Так вот, Шхельда, Тина и прочее.
Год шестьдесят второй — шестьдесят третий. Начиналась эпоха черных чулок, женских сапог и головных уборов по кличке «шлем». Все это придавало девушкам особую сексуальность. Ни одного из этих трех сигналов «иди ко мне» у нее не было. На первое свидание — трескучий мороз, памятник Тимирязеву, ах да, об этом было — она пришла в чем-то вроде сталинских времен ботиков и теплом платке. Они гуляли по Арбату, он распускал хвост, за что был прозван снобом, но допущен до губ — легкое прикосновение. Простудился он жестоко, полубольным уехал в горнолыжный лагерь Шхельду, а оттуда писал ей чуть ли не каждый день. Чего ж не писать — льжи он сдал на второй день, и времени было полно.
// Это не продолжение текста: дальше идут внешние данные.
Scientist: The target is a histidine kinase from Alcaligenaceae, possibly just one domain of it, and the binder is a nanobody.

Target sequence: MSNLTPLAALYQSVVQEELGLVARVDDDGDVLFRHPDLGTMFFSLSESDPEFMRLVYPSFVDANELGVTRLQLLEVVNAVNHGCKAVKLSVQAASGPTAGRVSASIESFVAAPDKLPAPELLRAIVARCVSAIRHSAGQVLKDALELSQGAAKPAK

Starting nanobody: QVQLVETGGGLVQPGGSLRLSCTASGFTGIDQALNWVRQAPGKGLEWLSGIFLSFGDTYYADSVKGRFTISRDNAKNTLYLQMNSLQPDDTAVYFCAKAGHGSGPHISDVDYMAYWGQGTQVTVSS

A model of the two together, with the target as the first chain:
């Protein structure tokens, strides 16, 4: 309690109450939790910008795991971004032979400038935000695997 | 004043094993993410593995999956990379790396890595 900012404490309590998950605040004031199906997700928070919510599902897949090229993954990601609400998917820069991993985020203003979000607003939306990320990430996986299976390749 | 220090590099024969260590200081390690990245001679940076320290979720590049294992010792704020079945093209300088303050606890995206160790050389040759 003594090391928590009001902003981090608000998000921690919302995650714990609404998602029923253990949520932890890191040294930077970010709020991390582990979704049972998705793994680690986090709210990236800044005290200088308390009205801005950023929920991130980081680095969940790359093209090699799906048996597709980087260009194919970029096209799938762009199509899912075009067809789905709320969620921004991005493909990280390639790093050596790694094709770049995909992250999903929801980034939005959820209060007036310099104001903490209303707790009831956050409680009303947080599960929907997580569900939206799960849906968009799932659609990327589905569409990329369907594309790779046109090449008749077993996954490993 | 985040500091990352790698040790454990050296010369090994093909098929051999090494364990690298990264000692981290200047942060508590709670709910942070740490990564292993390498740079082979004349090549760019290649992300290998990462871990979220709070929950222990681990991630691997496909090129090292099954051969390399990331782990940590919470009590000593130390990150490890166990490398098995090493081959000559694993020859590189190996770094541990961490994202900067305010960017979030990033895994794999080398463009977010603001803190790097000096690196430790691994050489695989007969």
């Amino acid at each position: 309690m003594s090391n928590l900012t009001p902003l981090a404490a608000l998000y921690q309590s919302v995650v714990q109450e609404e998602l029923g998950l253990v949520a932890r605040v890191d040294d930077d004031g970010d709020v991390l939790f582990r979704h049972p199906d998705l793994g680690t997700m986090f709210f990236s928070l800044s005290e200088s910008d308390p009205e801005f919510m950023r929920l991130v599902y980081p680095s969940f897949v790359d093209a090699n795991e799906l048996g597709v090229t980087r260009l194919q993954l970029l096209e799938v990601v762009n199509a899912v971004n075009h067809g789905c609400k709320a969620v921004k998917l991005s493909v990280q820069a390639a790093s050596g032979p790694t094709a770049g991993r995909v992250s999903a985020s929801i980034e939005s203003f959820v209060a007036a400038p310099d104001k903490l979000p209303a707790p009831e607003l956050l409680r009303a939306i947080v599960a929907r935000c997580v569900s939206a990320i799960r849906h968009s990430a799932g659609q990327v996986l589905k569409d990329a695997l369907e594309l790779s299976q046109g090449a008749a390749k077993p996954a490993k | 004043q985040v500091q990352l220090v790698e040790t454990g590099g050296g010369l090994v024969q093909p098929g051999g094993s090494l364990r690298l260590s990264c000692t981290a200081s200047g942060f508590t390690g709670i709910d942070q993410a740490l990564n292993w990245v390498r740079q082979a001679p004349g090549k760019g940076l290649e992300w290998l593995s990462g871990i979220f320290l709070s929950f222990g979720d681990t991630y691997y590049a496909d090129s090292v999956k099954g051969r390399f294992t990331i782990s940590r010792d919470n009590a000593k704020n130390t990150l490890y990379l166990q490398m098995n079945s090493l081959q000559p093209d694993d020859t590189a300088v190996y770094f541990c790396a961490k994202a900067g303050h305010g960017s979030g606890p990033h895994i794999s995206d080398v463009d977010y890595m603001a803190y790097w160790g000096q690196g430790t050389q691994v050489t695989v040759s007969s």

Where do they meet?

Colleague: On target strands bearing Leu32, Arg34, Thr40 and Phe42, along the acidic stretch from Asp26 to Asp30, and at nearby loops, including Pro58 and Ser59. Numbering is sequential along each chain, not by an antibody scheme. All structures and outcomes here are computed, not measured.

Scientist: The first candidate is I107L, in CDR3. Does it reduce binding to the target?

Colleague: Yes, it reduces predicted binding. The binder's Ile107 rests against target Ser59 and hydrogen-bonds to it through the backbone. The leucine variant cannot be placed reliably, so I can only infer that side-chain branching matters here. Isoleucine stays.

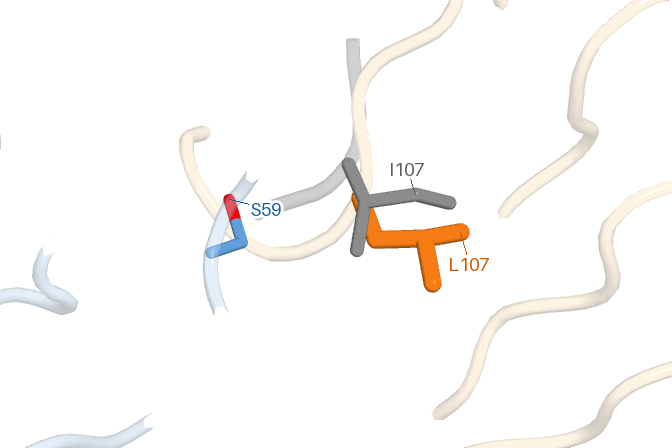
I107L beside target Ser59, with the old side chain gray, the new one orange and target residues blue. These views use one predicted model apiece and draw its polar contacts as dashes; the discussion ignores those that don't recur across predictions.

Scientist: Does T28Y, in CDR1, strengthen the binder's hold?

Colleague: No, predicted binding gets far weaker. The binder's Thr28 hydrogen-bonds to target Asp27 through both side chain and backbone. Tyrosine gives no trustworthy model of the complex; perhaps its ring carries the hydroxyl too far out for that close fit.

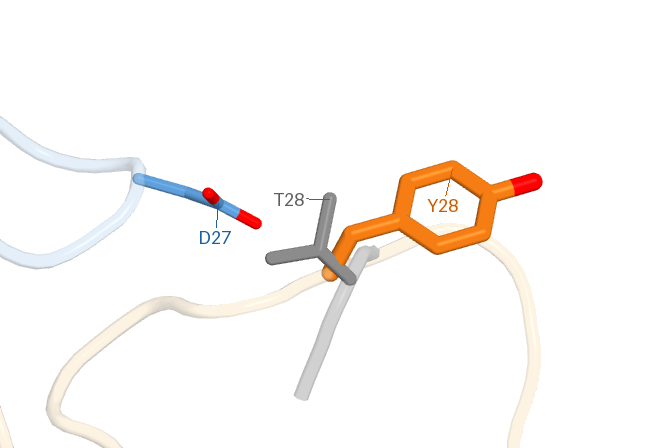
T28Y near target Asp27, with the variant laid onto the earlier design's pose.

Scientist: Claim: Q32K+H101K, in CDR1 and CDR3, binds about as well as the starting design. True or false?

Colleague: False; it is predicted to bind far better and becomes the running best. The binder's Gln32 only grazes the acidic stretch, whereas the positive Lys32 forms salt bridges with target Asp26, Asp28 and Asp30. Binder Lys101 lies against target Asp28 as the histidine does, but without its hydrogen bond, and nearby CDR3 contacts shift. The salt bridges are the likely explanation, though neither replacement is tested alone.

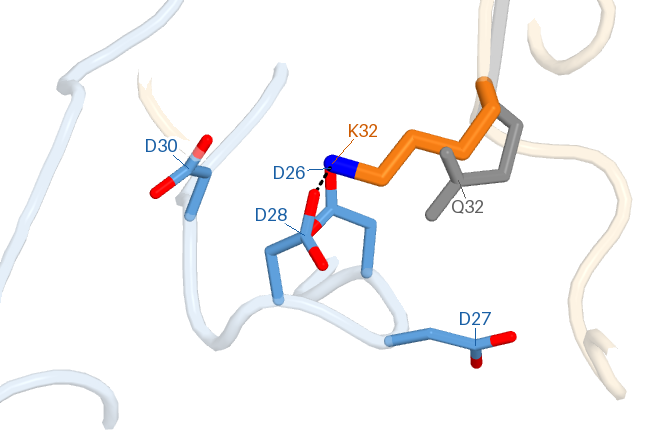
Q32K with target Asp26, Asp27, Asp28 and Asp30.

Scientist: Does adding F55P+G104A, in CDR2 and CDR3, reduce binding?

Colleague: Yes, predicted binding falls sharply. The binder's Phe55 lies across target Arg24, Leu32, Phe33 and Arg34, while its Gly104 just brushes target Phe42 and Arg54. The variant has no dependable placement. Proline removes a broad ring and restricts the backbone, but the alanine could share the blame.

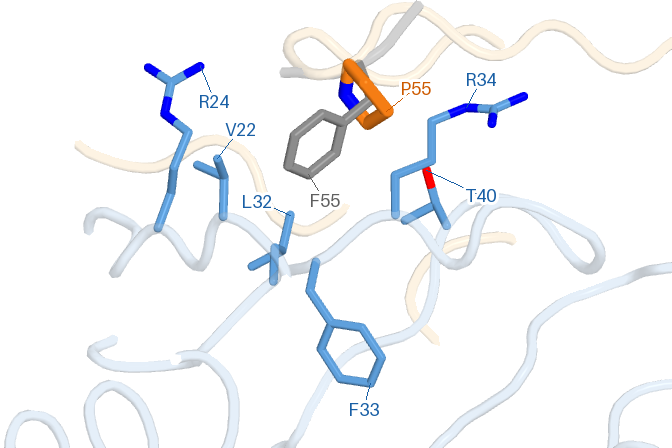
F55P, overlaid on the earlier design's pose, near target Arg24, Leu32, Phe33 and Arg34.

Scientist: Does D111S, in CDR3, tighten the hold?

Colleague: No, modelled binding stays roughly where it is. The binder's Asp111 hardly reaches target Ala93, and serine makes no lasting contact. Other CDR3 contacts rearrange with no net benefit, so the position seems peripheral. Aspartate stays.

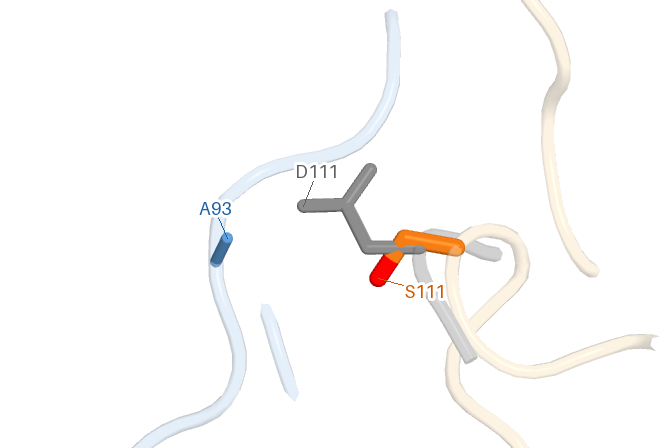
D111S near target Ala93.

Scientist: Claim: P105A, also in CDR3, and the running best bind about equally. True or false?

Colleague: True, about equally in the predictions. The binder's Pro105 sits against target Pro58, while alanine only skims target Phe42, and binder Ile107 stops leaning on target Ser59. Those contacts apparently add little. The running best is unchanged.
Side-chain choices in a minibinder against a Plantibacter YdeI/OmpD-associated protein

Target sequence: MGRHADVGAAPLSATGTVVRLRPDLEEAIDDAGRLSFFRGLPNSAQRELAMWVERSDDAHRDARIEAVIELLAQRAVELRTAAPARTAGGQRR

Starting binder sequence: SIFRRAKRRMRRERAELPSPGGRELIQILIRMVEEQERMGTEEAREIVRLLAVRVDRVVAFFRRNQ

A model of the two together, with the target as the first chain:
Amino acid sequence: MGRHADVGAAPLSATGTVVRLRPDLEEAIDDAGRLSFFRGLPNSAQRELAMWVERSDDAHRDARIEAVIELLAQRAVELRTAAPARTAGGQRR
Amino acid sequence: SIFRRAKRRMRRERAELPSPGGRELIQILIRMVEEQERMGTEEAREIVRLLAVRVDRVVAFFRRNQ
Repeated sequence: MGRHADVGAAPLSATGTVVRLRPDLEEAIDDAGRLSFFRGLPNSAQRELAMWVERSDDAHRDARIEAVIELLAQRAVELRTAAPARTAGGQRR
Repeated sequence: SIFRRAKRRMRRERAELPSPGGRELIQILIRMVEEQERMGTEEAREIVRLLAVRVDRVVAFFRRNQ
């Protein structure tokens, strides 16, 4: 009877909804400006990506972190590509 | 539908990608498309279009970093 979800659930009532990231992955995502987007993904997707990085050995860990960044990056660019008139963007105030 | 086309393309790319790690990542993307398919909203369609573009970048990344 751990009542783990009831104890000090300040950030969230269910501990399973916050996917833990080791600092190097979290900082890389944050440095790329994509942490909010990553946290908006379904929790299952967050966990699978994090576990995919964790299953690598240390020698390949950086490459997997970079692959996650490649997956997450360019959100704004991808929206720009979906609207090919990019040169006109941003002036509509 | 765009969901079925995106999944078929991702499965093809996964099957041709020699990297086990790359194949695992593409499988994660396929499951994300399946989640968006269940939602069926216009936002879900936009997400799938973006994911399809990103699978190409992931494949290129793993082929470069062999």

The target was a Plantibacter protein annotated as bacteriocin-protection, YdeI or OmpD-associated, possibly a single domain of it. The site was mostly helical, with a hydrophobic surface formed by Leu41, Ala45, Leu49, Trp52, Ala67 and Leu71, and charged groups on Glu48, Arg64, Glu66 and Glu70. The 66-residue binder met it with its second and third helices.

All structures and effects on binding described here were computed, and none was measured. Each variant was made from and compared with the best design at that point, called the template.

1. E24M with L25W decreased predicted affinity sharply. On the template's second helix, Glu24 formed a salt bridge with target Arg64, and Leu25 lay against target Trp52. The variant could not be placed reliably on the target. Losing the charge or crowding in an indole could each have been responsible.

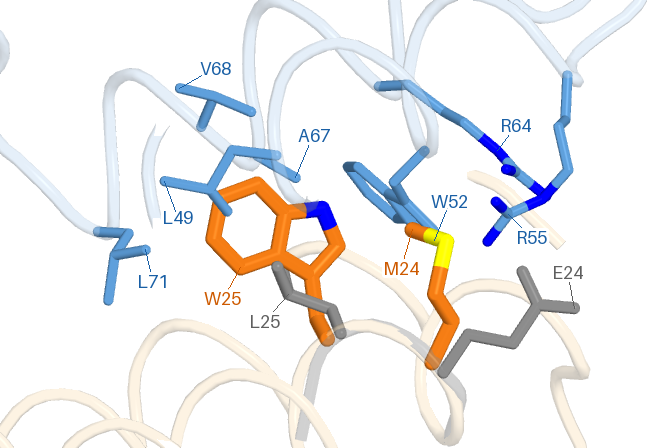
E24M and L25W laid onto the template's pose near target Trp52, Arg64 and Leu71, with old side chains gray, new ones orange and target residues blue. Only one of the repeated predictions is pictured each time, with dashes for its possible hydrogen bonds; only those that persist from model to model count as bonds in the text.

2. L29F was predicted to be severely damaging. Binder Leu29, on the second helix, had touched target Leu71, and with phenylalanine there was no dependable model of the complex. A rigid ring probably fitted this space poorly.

Почему сдал?
— Кто кататься можит — права хади, кто чуть-чуть можит — лева хади, кто савсем не можит — никуда не хади, тут стой.
Так сказал инструктор кавказской национальности, и Виталик, о горных лыжах ничего не зная, хадил лева, убежденный, что чуть-чуть-то он можит.
— А теперь, — сказал уже другой инструктор той же безразмерной национальности, — я палка в склон втыкал, ты за палка повернул и вниз по склону ехал, показывал, что умеешь.
Палка вонзилась в наст метрах в пяти от обрыва. Виталик слегка оттолкнулся и тихо двинулся к поворотной точке. Ноги, вбитые в наглухо закрепленные ботинки, не слушались. Он миновал инструкторскую палку и заскользил к обрыву. Инструктор взвизгнул:
— Куда, слушай!
В метре от края он сумасшедшим усилием, повиснув на палках, повернул льжи на девяносто градусов и пулей понесся по склону. Ни о плуге, ни о поворотах не могло быть речи. Метровой толщины снежную стенку внизу он не пробил, но въехал в нее с такой силой, что все руки до локтей — а был он без перчаток, да рукава закатал — изранил ледяными зернами.
Через два часа, обменяв лыжи на ботинки с триконями, он поднялся повыше в горы, нашел в камнях безветренное место и устроился загорать.
В таких прогулках, с покетбуком Вудхауса, блокнотом и карандашом, он и отмотал весь лагерный срок. От Вудхауса заливался смехом, от мыслей о Тине заходился беспокойной тоской. Вечерами выпивал с соседями, славными ребятами, завзятыми лыжниками, в миру инженерами чего-то железнодорожного. Острили они однообразно. Прослышав на перроне объявление, в котором электричку назвали электрическим поездом, они старательно распространяли эту формулу на все подряд: раскладушка — раскладная ушка, инструктор — инсовый труктор и даже Рабинович становился рабиновым овичем. Когда шум затихал, он переписывал сочиненное в скалах начисто и выходил к воротам лагеря — опустить в почтовый ящик очередное письмо. Я скучаю, писал он, лыжи меня не полюбили, а ты?
И видел-то один раз у Дубинского на дне рождения, сунул ей в руки клочок бумаги с телефоном и какими-то, верно, словами. Позвонила. Потом этот ледяной Арбат.